The extra spaces mean that the file takes up slightly more space, but this is only usually a concern for really huge collections of data.

That’s it for JSON, and for text files in general. Try some exercises.

Exercises

1

Write a short program to convert the latin-1-encoded file top_5_bands_LATIN1.txt into a UTF-8 encoded version. This means that you will need to read the file using one encoding, but then write the contents out to a new file using a different encoding. Write the UTF-8 version to a new file so that you don’t overwrite the original.

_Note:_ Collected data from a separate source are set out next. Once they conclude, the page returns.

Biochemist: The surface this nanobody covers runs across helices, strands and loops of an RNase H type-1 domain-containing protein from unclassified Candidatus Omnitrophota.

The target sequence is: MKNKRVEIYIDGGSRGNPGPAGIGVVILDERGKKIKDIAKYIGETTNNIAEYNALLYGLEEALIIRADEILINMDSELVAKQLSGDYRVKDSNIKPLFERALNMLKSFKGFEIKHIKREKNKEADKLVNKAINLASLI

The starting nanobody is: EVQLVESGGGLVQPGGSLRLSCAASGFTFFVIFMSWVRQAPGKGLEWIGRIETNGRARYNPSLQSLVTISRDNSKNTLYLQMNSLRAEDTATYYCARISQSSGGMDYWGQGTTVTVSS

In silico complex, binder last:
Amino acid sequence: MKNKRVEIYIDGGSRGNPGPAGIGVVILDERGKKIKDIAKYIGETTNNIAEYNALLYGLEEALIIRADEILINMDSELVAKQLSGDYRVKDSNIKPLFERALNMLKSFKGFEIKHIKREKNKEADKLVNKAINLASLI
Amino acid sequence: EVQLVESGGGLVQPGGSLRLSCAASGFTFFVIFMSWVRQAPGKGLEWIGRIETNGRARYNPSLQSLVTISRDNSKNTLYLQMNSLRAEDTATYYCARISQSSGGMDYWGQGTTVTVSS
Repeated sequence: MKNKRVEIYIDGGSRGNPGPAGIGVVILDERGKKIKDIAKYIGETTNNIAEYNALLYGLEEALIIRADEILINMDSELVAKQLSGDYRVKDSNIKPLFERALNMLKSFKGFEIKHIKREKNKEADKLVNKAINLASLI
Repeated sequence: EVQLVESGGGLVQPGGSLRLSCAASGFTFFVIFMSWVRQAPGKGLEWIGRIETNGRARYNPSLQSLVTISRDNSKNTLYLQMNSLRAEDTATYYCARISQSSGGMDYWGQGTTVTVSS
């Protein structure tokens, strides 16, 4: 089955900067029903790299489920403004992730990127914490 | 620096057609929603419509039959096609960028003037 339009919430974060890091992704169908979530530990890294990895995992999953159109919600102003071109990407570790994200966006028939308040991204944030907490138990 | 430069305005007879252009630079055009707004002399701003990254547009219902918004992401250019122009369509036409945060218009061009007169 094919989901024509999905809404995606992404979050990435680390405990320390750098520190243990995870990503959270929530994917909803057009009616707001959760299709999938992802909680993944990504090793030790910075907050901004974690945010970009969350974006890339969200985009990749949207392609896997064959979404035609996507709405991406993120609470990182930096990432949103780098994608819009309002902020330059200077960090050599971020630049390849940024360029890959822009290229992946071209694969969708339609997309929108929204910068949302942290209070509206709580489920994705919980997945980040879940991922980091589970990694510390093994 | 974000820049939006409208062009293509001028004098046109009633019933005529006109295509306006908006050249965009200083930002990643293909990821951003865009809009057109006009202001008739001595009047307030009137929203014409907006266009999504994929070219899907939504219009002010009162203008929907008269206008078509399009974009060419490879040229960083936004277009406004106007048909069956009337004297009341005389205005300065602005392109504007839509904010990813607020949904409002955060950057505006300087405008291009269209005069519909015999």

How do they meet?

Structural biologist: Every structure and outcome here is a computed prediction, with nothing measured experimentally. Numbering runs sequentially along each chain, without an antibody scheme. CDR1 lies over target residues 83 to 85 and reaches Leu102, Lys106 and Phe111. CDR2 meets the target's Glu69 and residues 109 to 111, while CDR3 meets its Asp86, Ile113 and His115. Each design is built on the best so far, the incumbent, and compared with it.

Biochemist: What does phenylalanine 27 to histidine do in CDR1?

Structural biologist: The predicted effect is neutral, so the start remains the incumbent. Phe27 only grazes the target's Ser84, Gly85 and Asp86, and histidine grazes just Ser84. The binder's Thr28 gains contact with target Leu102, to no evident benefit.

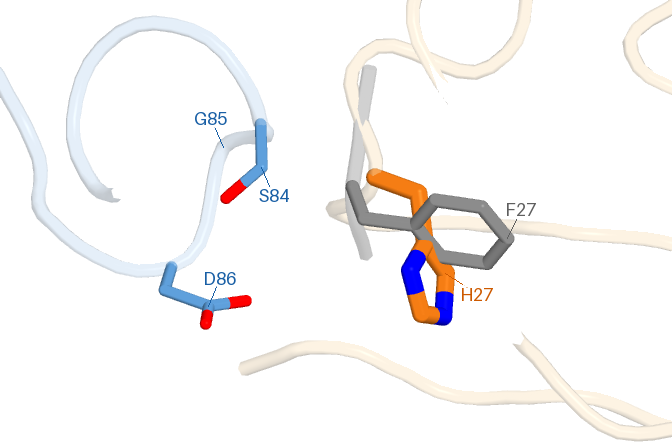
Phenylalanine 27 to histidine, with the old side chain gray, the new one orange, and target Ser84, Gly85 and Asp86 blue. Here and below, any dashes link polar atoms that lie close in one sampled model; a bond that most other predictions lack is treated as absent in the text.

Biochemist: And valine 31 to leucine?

At the bottom of your program file include a short test that checks whether the program has worked. It will need to read in the new file using the UTF-8 encoding and print out the contents as a check that they are displayed correctly.

2

As is common for data obtained from the internet, the JSON file guardian_taramasalata.json has a fairly complex nested structure. Imagine that we are interested only in the actual text of the 10 Guardian articles contained in the file. Write a program that loads the data from the original file, gets just the 'bodyText' of each article, puts these texts into a list, and then saves the list to a new JSON file.

You will need to explore the structure of the original file first, using the dictionary method keys() repeatedly to see what is in each part of the file.